Description of the task: Repeat every line of the listing below exactly, minus the pictures.

Exercise material:
_ _ _ _ _

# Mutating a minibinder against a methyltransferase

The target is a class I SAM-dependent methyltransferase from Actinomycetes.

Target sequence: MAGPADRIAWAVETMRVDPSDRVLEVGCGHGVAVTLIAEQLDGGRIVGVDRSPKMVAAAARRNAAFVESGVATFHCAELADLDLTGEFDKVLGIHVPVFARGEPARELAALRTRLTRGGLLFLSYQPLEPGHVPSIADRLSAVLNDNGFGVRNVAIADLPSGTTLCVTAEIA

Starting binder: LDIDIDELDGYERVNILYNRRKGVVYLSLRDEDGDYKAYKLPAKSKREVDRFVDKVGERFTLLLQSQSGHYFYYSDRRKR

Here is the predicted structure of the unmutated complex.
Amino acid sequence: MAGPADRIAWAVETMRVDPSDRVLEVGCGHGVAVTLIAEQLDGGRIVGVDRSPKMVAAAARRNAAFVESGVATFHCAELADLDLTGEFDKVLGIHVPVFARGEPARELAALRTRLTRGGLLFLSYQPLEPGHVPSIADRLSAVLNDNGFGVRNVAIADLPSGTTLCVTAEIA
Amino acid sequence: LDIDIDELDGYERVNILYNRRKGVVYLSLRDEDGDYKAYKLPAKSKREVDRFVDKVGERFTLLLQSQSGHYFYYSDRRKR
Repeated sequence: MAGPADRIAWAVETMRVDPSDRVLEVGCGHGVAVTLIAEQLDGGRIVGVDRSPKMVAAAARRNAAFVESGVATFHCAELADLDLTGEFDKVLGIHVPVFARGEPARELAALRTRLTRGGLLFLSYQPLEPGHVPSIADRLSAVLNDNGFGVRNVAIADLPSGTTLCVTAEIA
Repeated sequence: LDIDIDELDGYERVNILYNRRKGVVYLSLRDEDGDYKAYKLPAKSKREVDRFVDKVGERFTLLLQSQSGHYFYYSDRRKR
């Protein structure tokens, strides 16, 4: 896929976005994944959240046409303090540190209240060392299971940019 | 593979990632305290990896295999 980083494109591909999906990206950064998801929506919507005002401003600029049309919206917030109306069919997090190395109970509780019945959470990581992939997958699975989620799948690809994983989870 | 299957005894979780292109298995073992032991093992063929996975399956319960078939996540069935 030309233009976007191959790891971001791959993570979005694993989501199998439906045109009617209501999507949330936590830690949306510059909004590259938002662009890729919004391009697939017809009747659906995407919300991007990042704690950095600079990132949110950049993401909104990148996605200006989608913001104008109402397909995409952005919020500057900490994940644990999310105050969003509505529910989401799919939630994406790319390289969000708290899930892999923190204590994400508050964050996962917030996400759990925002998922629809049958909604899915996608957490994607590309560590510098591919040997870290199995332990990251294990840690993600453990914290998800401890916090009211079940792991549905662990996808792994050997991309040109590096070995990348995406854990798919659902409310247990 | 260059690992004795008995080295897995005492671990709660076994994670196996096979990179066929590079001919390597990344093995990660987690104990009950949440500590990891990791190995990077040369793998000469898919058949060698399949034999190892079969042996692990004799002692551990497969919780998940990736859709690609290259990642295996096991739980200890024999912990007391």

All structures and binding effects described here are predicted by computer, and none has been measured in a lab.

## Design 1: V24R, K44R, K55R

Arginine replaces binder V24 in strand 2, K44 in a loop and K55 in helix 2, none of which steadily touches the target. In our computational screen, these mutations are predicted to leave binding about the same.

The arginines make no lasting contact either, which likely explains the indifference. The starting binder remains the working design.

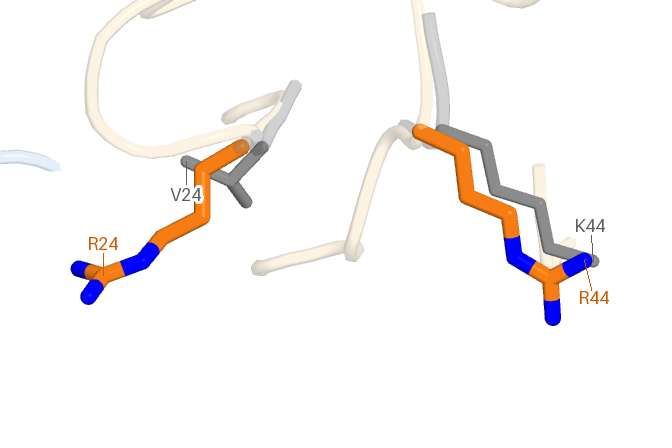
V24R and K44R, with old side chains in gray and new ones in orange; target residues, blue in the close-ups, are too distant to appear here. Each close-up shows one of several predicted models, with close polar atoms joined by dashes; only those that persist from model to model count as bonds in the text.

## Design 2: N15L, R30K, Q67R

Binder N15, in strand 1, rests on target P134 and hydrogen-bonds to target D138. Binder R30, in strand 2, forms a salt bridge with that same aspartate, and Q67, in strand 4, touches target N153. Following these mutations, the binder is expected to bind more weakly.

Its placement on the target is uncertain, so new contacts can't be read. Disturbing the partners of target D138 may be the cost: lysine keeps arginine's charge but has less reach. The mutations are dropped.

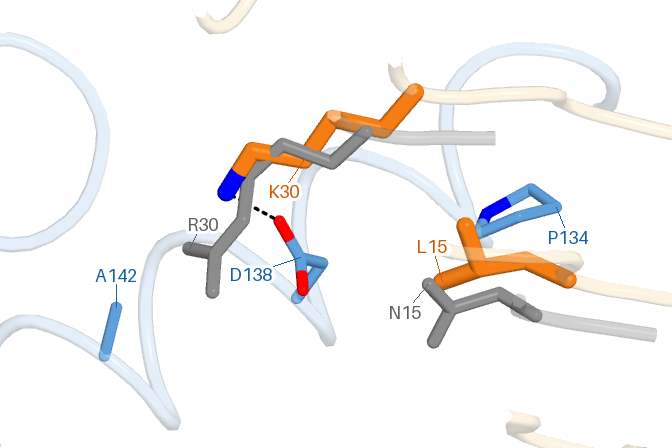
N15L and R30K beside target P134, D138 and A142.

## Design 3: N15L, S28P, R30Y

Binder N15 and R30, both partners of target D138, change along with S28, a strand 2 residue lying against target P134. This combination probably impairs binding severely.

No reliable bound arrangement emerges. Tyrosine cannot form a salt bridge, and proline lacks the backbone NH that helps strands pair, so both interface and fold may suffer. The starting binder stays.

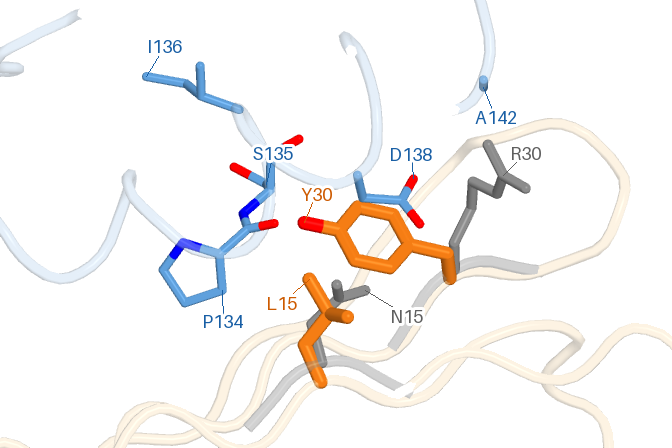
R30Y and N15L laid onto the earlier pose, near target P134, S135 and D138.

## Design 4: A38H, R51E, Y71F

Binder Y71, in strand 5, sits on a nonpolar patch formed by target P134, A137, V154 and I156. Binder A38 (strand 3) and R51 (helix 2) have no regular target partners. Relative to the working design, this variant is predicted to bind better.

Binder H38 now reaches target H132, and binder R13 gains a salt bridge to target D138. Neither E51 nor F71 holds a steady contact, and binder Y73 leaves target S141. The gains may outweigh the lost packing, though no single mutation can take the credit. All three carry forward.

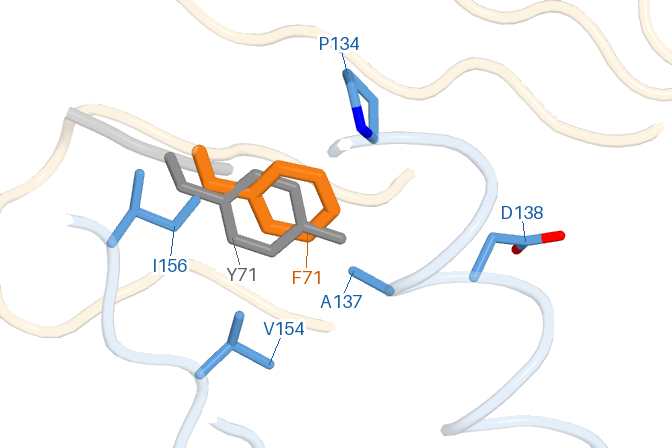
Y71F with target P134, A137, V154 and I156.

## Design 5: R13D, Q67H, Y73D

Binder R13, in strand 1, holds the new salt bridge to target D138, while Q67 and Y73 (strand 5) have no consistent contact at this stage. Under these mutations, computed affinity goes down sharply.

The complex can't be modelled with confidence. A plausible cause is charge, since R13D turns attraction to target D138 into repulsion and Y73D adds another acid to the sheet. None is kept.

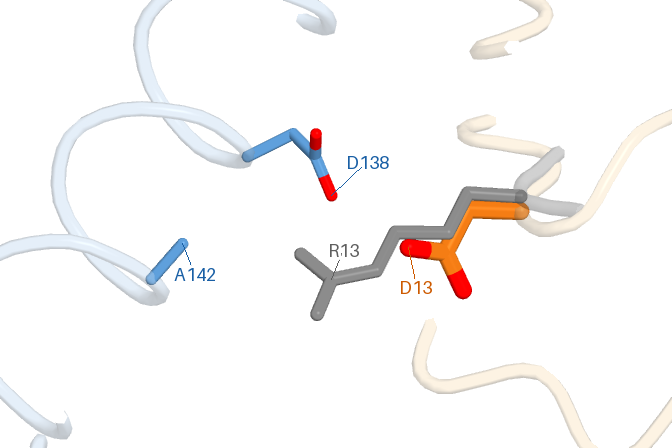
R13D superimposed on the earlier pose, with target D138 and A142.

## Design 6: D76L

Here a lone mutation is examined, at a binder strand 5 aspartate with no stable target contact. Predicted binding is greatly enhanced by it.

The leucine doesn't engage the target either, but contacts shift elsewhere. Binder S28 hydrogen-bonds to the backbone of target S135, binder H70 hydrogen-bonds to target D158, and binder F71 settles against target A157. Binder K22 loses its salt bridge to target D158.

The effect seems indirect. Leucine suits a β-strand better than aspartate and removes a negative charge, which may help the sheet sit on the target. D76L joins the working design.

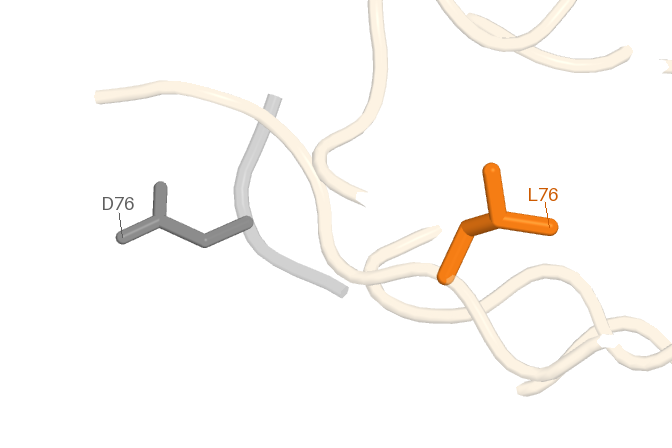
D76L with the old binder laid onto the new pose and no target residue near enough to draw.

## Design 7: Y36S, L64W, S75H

_ _ _ _ _

Task solution:
# Mutating a minibinder against a methyltransferase

The target is a class I SAM-dependent methyltransferase from Actinomycetes.

Target sequence: MAGPADRIAWAVETMRVDPSDRVLEVGCGHGVAVTLIAEQLDGGRIVGVDRSPKMVAAAARRNAAFVESGVATFHCAELADLDLTGEFDKVLGIHVPVFARGEPARELAALRTRLTRGGLLFLSYQPLEPGHVPSIADRLSAVLNDNGFGVRNVAIADLPSGTTLCVTAEIA

Starting binder: LDIDIDELDGYERVNILYNRRKGVVYLSLRDEDGDYKAYKLPAKSKREVDRFVDKVGERFTLLLQSQSGHYFYYSDRRKR

Here is the predicted structure of the unmutated complex.
Amino acid sequence: MAGPADRIAWAVETMRVDPSDRVLEVGCGHGVAVTLIAEQLDGGRIVGVDRSPKMVAAAARRNAAFVESGVATFHCAELADLDLTGEFDKVLGIHVPVFARGEPARELAALRTRLTRGGLLFLSYQPLEPGHVPSIADRLSAVLNDNGFGVRNVAIADLPSGTTLCVTAEIA
Amino acid sequence: LDIDIDELDGYERVNILYNRRKGVVYLSLRDEDGDYKAYKLPAKSKREVDRFVDKVGERFTLLLQSQSGHYFYYSDRRKR
Repeated sequence: MAGPADRIAWAVETMRVDPSDRVLEVGCGHGVAVTLIAEQLDGGRIVGVDRSPKMVAAAARRNAAFVESGVATFHCAELADLDLTGEFDKVLGIHVPVFARGEPARELAALRTRLTRGGLLFLSYQPLEPGHVPSIADRLSAVLNDNGFGVRNVAIADLPSGTTLCVTAEIA
Repeated sequence: LDIDIDELDGYERVNILYNRRKGVVYLSLRDEDGDYKAYKLPAKSKREVDRFVDKVGERFTLLLQSQSGHYFYYSDRRKR
């Protein structure tokens, strides 16, 4: 896929976005994944959240046409303090540190209240060392299971940019 | 593979990632305290990896295999 980083494109591909999906990206950064998801929506919507005002401003600029049309919206917030109306069919997090190395109970509780019945959470990581992939997958699975989620799948690809994983989870 | 299957005894979780292109298995073992032991093992063929996975399956319960078939996540069935 030309233009976007191959790891971001791959993570979005694993989501199998439906045109009617209501999507949330936590830690949306510059909004590259938002662009890729919004391009697939017809009747659906995407919300991007990042704690950095600079990132949110950049993401909104990148996605200006989608913001104008109402397909995409952005919020500057900490994940644990999310105050969003509505529910989401799919939630994406790319390289969000708290899930892999923190204590994400508050964050996962917030996400759990925002998922629809049958909604899915996608957490994607590309560590510098591919040997870290199995332990990251294990840690993600453990914290998800401890916090009211079940792991549905662990996808792994050997991309040109590096070995990348995406854990798919659902409310247990 | 260059690992004795008995080295897995005492671990709660076994994670196996096979990179066929590079001919390597990344093995990660987690104990009950949440500590990891990791190995990077040369793998000469898919058949060698399949034999190892079969042996692990004799002692551990497969919780998940990736859709690609290259990642295996096991739980200890024999912990007391």

All structures and binding effects described here are predicted by computer, and none has been measured in a lab.

## Design 1: V24R, K44R, K55R

Arginine replaces binder V24 in strand 2, K44 in a loop and K55 in helix 2, none of which steadily touches the target. In our computational screen, these mutations are predicted to leave binding about the same.

The arginines make no lasting contact either, which likely explains the indifference. The starting binder remains the working design.

V24R and K44R, with old side chains in gray and new ones in orange; target residues, blue in the close-ups, are too distant to appear here. Each close-up shows one of several predicted models, with close polar atoms joined by dashes; only those that persist from model to model count as bonds in the text.

## Design 2: N15L, R30K, Q67R

Binder N15, in strand 1, rests on target P134 and hydrogen-bonds to target D138. Binder R30, in strand 2, forms a salt bridge with that same aspartate, and Q67, in strand 4, touches target N153. Following these mutations, the binder is expected to bind more weakly.

Its placement on the target is uncertain, so new contacts can't be read. Disturbing the partners of target D138 may be the cost: lysine keeps arginine's charge but has less reach. The mutations are dropped.

N15L and R30K beside target P134, D138 and A142.

## Design 3: N15L, S28P, R30Y

Binder N15 and R30, both partners of target D138, change along with S28, a strand 2 residue lying against target P134. This combination probably impairs binding severely.

No reliable bound arrangement emerges. Tyrosine cannot form a salt bridge, and proline lacks the backbone NH that helps strands pair, so both interface and fold may suffer. The starting binder stays.

R30Y and N15L laid onto the earlier pose, near target P134, S135 and D138.

## Design 4: A38H, R51E, Y71F

Binder Y71, in strand 5, sits on a nonpolar patch formed by target P134, A137, V154 and I156. Binder A38 (strand 3) and R51 (helix 2) have no regular target partners. Relative to the working design, this variant is predicted to bind better.

Binder H38 now reaches target H132, and binder R13 gains a salt bridge to target D138. Neither E51 nor F71 holds a steady contact, and binder Y73 leaves target S141. The gains may outweigh the lost packing, though no single mutation can take the credit. All three carry forward.

Y71F with target P134, A137, V154 and I156.

## Design 5: R13D, Q67H, Y73D

Binder R13, in strand 1, holds the new salt bridge to target D138, while Q67 and Y73 (strand 5) have no consistent contact at this stage. Under these mutations, computed affinity goes down sharply.

The complex can't be modelled with confidence. A plausible cause is charge, since R13D turns attraction to target D138 into repulsion and Y73D adds another acid to the sheet. None is kept.

R13D superimposed on the earlier pose, with target D138 and A142.

## Design 6: D76L

Here a lone mutation is examined, at a binder strand 5 aspartate with no stable target contact. Predicted binding is greatly enhanced by it.

The leucine doesn't engage the target either, but contacts shift elsewhere. Binder S28 hydrogen-bonds to the backbone of target S135, binder H70 hydrogen-bonds to target D158, and binder F71 settles against target A157. Binder K22 loses its salt bridge to target D158.

The effect seems indirect. Leucine suits a β-strand better than aspartate and removes a negative charge, which may help the sheet sit on the target. D76L joins the working design.

D76L with the old binder laid onto the new pose and no target residue near enough to draw.

## Design 7: Y36S, L64W, S75H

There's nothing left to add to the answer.